In episodes of “Mission: Impossible,” a voice explains a new assignment to the hero, then warns that the message “will self-destruct in five seconds.”

Now, iPhone users can make their emails, text messages, photos and videos do the same with a new security app.

Wickr, a free app made available Wednesday in Apple’s App store, encrypts communication, allows users to remain anonymous and gives senders control over who reads their messages, where they read them and how long they can read them for (one second to five days) before they’re permanently deleted.

Currently, when users delete data from their phones, it is not gone forever. It still resides on the phone’s internal memory or on a server belonging to a company, which is free to sell the data to advertisers and is under no obligation to keep it secure using encryption, according to Robert Statica, a co-founder of Wickr.

Statica, who is also a professor at New Jersey Institute of Technology, said his students have bought smartphones on eBay and retrieved sensitive communication from the phones’ hard drive, even though the previous owners thought they permanently deleted the data.

“From credit cards to bank statements, you name it. We recovered everything,” he said. “It’s just like a hard drive on a computer. When you delete a file, it doesn’t actually get deleted.
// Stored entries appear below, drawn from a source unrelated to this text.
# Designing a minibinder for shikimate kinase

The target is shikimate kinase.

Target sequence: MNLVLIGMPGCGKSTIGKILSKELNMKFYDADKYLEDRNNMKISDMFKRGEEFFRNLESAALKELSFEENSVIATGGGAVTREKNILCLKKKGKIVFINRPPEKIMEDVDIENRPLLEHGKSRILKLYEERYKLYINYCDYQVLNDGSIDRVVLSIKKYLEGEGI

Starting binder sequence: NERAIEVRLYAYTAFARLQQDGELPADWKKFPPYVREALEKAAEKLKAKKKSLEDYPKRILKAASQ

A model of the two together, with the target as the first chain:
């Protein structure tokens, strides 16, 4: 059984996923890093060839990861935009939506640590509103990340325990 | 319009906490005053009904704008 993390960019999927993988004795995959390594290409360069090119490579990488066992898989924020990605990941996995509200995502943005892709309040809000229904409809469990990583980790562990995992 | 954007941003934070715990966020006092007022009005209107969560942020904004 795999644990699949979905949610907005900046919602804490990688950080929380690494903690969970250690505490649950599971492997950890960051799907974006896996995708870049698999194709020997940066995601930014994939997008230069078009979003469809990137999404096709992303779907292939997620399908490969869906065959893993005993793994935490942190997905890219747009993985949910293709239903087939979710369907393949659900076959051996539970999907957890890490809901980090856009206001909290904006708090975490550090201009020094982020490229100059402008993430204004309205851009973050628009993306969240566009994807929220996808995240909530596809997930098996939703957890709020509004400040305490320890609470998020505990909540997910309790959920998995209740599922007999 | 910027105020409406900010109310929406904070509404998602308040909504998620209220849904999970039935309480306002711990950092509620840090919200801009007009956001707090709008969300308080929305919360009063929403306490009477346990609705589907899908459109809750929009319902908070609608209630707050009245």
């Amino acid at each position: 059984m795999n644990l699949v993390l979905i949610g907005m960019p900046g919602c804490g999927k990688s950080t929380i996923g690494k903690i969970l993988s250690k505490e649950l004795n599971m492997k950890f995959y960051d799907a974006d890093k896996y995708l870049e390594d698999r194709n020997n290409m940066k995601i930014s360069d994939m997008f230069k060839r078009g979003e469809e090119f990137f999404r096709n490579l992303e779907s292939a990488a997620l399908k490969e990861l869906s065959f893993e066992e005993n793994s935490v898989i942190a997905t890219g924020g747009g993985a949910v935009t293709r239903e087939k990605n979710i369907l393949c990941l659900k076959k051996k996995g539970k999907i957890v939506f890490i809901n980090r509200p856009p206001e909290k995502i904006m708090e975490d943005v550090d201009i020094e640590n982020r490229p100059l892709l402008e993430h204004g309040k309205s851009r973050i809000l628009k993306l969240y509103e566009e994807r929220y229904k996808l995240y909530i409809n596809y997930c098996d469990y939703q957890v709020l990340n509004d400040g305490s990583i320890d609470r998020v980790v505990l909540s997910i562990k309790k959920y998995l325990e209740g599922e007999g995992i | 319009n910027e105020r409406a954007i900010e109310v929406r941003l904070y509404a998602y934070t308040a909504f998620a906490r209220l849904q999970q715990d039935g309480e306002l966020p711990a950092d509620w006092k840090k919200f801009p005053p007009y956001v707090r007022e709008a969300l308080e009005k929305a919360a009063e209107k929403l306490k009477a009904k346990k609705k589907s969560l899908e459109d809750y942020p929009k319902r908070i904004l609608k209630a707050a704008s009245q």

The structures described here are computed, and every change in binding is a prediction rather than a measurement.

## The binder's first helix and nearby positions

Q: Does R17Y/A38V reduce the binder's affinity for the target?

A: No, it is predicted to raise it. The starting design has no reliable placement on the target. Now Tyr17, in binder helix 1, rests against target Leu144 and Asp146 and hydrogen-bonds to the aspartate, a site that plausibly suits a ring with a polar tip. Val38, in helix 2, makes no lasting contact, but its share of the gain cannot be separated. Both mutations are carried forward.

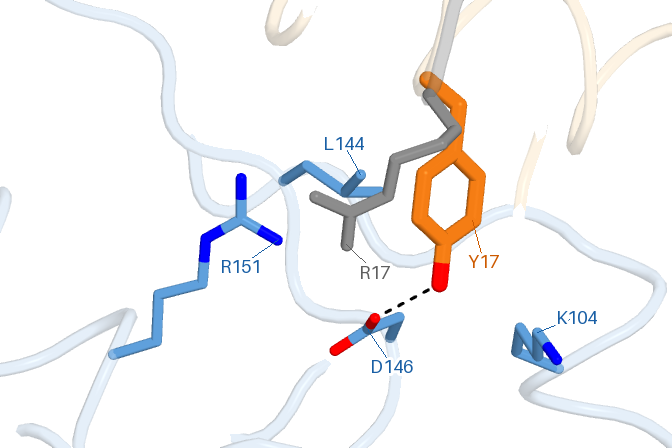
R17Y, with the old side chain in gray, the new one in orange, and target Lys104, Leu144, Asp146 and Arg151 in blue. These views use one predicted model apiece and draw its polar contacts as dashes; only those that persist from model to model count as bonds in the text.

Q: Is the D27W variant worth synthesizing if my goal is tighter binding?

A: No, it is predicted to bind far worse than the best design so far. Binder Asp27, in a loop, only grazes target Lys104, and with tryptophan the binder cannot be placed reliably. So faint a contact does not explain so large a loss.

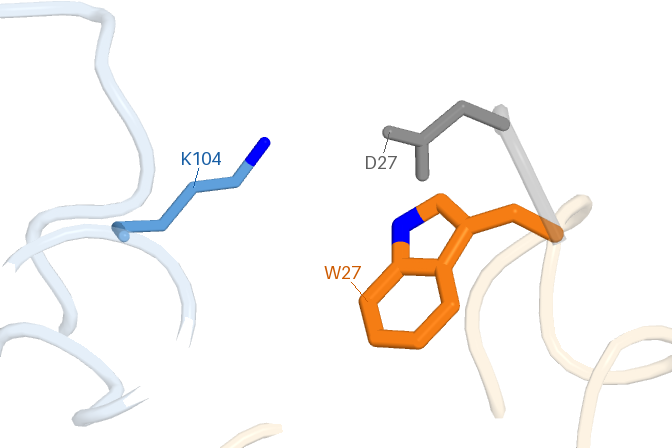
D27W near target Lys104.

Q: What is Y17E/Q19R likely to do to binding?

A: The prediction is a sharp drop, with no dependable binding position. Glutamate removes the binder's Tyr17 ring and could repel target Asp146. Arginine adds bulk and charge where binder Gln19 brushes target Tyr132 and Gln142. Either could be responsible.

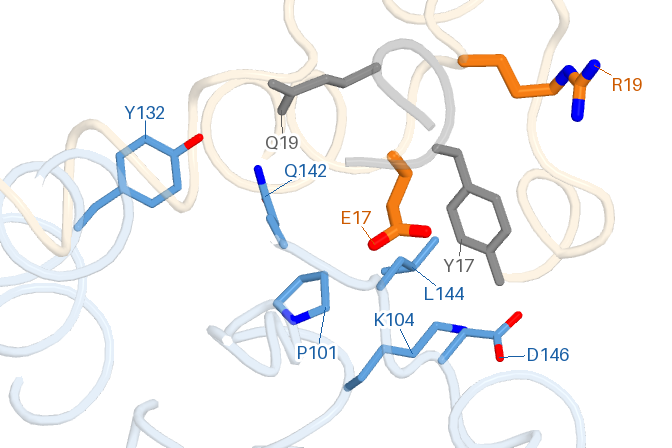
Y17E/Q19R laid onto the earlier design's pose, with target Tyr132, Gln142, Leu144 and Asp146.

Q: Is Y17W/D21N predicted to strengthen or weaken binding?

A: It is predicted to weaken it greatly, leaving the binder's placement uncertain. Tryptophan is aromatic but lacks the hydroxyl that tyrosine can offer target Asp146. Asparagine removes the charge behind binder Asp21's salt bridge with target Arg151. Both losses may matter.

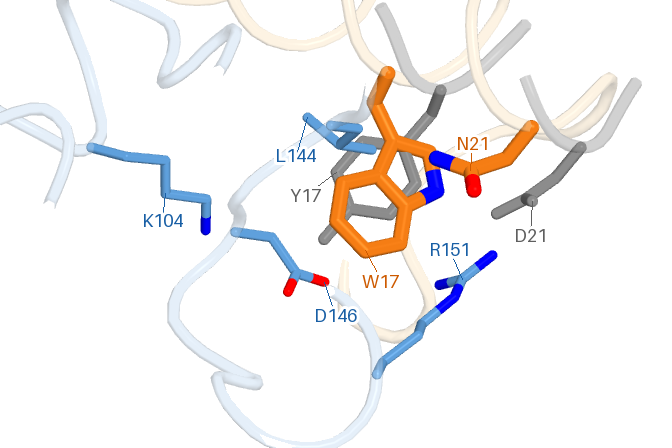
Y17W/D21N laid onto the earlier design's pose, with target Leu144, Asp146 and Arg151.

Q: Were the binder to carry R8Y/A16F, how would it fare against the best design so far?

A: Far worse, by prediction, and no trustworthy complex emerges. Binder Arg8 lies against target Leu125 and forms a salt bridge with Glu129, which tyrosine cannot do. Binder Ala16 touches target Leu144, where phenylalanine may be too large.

Using forensic software you can recover files very easily.”

Wickr, Statica said, uses technology to ensure that messages cannot be recovered, not even by law enforcement officers, who can acquire subpoenas to compel wireless providers or Internet service providers to turn over suspects’ data as evidence.

The app may be valuable not just for those worried about the police, its creators say, but also for doctors, lawyers or stock traders who may be concerned that confidential information could fall into the wrong hands if their phones are lost or hacked.
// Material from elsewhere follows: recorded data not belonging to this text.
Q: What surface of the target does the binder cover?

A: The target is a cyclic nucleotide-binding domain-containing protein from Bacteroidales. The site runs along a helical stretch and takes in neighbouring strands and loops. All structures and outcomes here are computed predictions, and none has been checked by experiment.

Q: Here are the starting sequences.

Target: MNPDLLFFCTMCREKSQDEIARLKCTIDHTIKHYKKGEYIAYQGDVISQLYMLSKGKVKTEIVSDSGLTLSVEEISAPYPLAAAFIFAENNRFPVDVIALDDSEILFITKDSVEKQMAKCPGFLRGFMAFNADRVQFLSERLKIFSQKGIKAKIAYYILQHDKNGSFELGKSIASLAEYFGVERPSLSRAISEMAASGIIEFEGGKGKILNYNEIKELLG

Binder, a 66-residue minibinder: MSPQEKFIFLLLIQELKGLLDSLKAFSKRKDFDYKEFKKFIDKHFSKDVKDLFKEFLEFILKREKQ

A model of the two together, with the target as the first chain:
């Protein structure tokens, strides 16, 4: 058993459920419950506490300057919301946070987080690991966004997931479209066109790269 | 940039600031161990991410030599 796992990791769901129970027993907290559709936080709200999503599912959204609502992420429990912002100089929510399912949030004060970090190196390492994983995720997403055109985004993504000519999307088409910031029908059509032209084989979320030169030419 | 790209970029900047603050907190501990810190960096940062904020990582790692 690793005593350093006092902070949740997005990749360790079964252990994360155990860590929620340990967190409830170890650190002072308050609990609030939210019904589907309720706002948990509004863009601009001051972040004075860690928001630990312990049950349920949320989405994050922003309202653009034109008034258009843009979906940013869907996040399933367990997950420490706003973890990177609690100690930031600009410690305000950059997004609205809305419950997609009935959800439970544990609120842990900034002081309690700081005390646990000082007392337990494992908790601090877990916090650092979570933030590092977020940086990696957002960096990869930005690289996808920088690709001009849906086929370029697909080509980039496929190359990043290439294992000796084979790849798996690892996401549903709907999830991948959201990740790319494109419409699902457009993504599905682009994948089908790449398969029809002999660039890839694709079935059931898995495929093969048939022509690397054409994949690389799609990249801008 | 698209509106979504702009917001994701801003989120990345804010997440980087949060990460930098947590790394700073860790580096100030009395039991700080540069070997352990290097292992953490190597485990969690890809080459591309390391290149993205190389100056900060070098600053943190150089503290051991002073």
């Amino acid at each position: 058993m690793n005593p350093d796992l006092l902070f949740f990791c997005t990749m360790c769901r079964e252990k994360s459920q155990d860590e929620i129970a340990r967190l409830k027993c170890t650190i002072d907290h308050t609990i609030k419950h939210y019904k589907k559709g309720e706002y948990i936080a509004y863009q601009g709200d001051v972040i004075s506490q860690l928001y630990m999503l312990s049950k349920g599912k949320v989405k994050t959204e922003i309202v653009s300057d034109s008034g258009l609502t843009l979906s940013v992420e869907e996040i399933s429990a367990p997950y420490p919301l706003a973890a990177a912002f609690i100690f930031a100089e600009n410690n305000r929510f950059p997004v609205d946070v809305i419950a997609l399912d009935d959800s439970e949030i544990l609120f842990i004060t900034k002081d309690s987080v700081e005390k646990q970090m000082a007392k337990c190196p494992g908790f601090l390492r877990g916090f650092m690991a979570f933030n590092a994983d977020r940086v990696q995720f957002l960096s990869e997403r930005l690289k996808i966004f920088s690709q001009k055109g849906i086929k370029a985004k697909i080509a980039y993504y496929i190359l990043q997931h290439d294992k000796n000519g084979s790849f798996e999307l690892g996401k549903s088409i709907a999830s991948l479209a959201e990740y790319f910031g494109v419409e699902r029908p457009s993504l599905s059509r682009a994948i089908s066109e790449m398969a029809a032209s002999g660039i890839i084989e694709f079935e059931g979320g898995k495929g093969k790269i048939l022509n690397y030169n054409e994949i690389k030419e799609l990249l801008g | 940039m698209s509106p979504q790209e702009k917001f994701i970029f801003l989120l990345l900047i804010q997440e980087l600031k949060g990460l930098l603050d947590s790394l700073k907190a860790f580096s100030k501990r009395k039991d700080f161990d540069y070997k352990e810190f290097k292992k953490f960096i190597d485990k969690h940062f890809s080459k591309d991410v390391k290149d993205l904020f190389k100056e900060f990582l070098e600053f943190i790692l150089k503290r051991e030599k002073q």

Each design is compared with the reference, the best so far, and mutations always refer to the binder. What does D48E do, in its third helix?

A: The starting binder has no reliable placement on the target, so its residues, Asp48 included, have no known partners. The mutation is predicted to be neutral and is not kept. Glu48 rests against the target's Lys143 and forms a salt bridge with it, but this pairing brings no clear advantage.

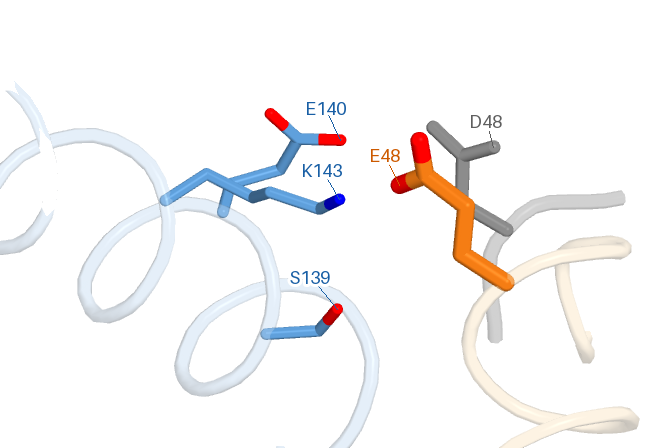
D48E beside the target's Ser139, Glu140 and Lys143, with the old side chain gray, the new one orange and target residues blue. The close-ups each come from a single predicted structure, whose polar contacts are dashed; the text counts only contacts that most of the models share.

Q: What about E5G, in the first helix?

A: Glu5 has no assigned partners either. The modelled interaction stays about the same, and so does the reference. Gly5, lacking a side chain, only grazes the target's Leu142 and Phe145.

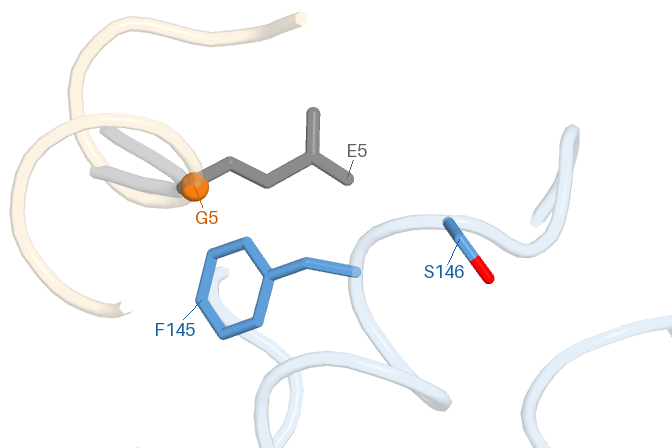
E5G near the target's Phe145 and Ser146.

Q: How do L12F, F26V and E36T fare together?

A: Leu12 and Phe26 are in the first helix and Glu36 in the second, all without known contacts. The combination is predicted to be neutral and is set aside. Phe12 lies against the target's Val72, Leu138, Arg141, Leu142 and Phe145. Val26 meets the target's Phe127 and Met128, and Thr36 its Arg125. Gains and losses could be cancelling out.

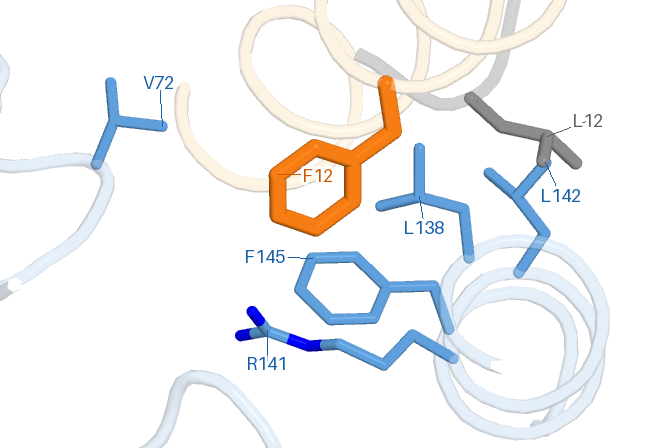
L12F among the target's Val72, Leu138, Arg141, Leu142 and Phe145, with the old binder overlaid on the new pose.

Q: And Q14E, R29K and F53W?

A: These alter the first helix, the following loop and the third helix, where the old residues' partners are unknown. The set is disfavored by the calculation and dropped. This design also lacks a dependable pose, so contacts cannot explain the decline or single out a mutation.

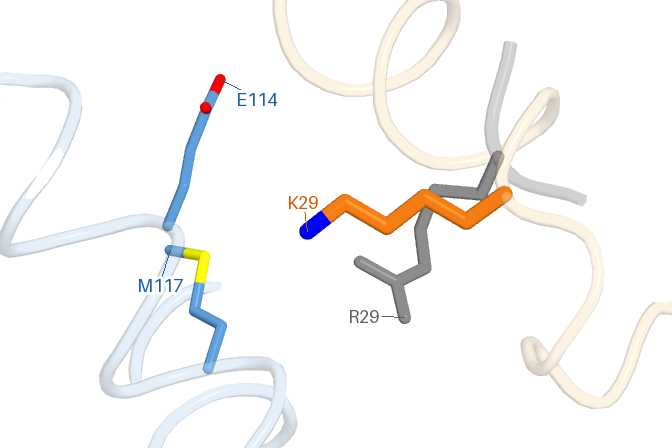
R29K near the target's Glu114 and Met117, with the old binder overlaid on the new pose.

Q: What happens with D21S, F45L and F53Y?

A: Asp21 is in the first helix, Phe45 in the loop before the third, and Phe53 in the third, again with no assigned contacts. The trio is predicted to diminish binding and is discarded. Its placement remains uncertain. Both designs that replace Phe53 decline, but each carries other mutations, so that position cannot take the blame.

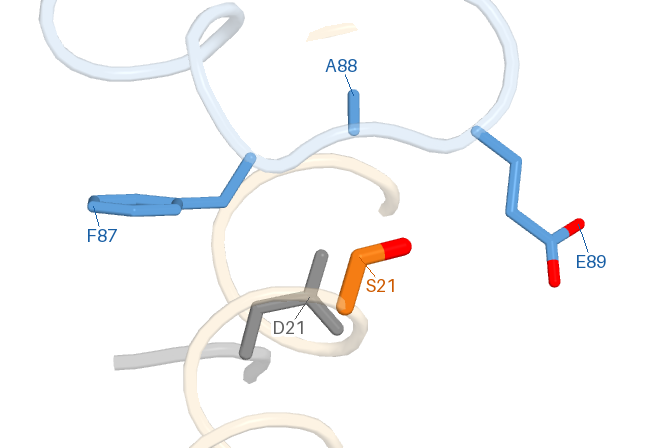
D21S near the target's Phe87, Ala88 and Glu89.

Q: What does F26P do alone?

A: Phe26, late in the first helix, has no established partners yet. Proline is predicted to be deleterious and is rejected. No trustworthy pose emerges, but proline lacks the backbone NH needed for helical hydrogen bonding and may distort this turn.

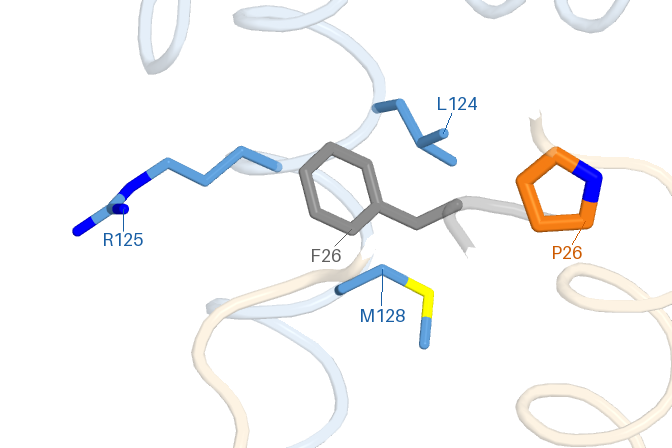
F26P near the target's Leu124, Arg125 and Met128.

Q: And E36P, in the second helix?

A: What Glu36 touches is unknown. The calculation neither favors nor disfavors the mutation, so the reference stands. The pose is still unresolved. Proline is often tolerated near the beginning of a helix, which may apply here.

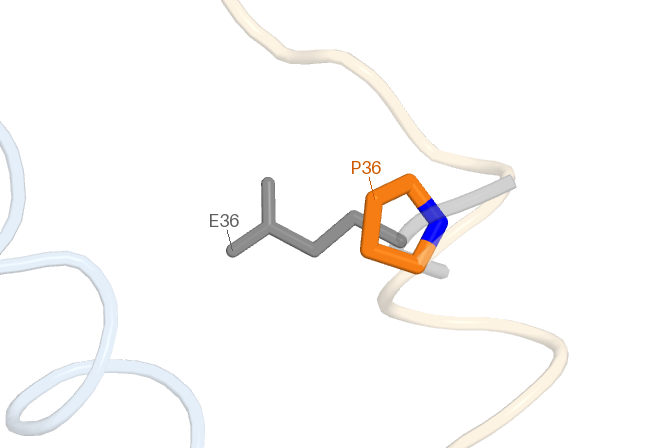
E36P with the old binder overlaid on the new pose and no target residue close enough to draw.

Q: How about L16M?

Nico Sell, another co-founder, said Wickr is also meant for anyone who feels uncomfortable with the idea that companies can make a profit by selling users’ personal data to advertisers.

“We think communications should be untraceable,” Sell said. “Everything about you is worth money and we’re just giving it away for free.”

The app is currently free, but Wickr’s creators are planning to launch a premium edition that allows users to send larger files, share them with more users and store them indefinitely.

The app does not completely prevent sensitive data from being saved, however. The New York Times notes that a recipient of a message could take a screenshot of it and store the information before it self-destructs.

Wickr’s creators are not the first to come up with a program to destroy digital messages for security purposes. In 2009, computer scientists at the University of Washington developed a software called Vanish that makes emails disappear.

And in 2007, a small email provider called BigString created a service in which messages could be timed to self-destruct.